**ACTIVITY**:
The required output is the stretch from the line containing "R53H, S57L and" through the line containing "R55L and R53K" in the records below, unaltered and with no pictures.

**MATERIALS PROVIDED**:

Segment Open

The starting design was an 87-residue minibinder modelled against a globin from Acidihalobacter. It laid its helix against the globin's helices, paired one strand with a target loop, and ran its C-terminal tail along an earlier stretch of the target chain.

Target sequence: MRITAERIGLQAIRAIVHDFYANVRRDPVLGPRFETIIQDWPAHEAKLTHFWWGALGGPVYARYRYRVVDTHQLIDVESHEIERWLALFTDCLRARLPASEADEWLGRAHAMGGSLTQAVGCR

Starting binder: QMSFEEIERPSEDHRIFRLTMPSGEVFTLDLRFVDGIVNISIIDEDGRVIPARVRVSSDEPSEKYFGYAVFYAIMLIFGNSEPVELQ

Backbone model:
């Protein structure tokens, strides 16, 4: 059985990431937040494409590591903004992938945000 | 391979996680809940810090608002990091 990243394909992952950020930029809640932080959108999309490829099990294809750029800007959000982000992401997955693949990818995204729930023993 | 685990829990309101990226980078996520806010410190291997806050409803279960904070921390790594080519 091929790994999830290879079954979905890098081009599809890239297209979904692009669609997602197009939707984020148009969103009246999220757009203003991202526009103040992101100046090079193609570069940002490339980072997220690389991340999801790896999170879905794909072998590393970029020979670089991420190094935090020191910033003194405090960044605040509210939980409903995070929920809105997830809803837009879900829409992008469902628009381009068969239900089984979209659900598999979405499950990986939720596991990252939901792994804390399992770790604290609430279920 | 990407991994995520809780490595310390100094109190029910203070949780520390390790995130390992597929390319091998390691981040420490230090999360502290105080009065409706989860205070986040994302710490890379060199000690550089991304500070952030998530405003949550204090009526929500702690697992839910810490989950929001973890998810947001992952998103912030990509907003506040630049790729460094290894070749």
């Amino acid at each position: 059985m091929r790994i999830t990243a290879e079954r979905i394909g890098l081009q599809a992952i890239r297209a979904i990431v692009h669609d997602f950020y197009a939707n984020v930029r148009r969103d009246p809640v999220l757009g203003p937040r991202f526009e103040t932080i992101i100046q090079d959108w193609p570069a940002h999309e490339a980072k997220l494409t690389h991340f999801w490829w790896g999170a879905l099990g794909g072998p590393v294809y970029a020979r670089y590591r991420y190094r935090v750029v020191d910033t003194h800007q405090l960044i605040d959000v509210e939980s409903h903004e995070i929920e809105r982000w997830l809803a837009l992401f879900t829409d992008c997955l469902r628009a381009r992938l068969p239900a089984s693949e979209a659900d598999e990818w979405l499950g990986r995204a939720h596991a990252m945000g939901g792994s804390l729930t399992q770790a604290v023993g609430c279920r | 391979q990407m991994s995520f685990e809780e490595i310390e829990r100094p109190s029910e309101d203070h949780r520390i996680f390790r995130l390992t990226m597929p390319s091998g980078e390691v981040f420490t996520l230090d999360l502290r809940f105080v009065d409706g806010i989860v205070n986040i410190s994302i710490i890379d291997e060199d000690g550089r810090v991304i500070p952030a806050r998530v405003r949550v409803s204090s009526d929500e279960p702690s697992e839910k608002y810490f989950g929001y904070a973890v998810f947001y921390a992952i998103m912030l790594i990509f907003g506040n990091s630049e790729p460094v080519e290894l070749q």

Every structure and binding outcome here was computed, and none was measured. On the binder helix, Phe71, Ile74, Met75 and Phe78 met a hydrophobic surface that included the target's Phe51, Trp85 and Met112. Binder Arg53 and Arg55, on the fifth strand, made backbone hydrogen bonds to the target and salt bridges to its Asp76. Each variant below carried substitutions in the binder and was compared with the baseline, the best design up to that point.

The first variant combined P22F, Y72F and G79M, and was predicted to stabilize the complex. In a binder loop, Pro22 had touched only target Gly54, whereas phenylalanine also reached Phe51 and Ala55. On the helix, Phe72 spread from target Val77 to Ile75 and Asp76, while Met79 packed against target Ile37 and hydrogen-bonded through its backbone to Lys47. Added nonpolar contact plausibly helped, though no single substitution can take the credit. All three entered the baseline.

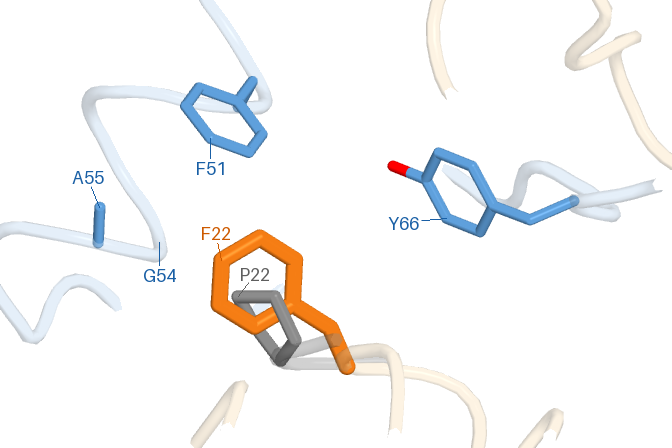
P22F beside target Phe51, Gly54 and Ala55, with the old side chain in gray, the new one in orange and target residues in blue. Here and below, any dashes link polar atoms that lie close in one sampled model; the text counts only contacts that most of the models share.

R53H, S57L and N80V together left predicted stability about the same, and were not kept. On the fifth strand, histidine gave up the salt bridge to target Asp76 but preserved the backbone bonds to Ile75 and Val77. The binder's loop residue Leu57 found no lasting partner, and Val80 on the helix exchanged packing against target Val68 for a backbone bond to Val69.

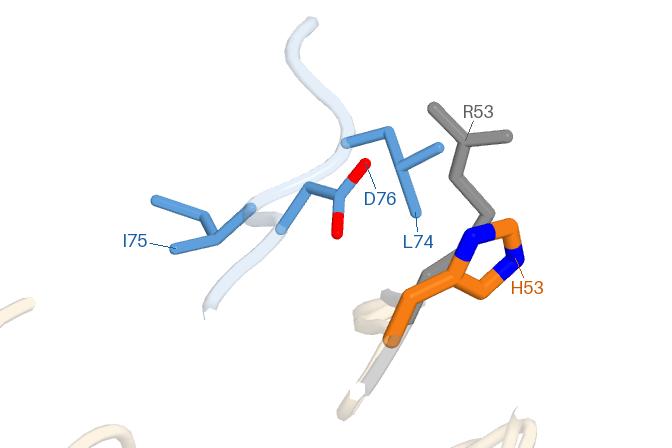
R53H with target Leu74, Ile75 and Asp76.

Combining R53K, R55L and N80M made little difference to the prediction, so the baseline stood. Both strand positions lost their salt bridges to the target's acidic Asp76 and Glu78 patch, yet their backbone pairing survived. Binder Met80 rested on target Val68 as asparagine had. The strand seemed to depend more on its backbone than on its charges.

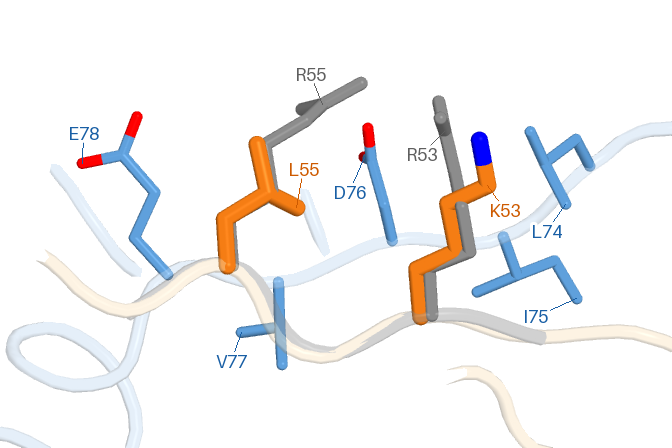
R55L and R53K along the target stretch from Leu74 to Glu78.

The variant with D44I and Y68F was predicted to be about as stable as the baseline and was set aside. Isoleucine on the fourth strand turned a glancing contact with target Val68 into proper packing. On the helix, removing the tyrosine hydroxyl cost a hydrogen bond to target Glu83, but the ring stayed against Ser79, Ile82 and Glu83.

Segment Closed

**SOLUTION TO THE PROBLEM**:
R53H, S57L and N80V together left predicted stability about the same, and were not kept. On the fifth strand, histidine gave up the salt bridge to target Asp76 but preserved the backbone bonds to Ile75 and Val77. The binder's loop residue Leu57 found no lasting partner, and Val80 on the helix exchanged packing against target Val68 for a backbone bond to Val69.

R53H with target Leu74, Ile75 and Asp76.

Combining R53K, R55L and N80M made little difference to the prediction, so the baseline stood. Both strand positions lost their salt bridges to the target's acidic Asp76 and Glu78 patch, yet their backbone pairing survived. Binder Met80 rested on target Val68 as asparagine had. The strand seemed to depend more on its backbone than on its charges.

R55L and R53K along the target stretch from Leu74 to Glu78.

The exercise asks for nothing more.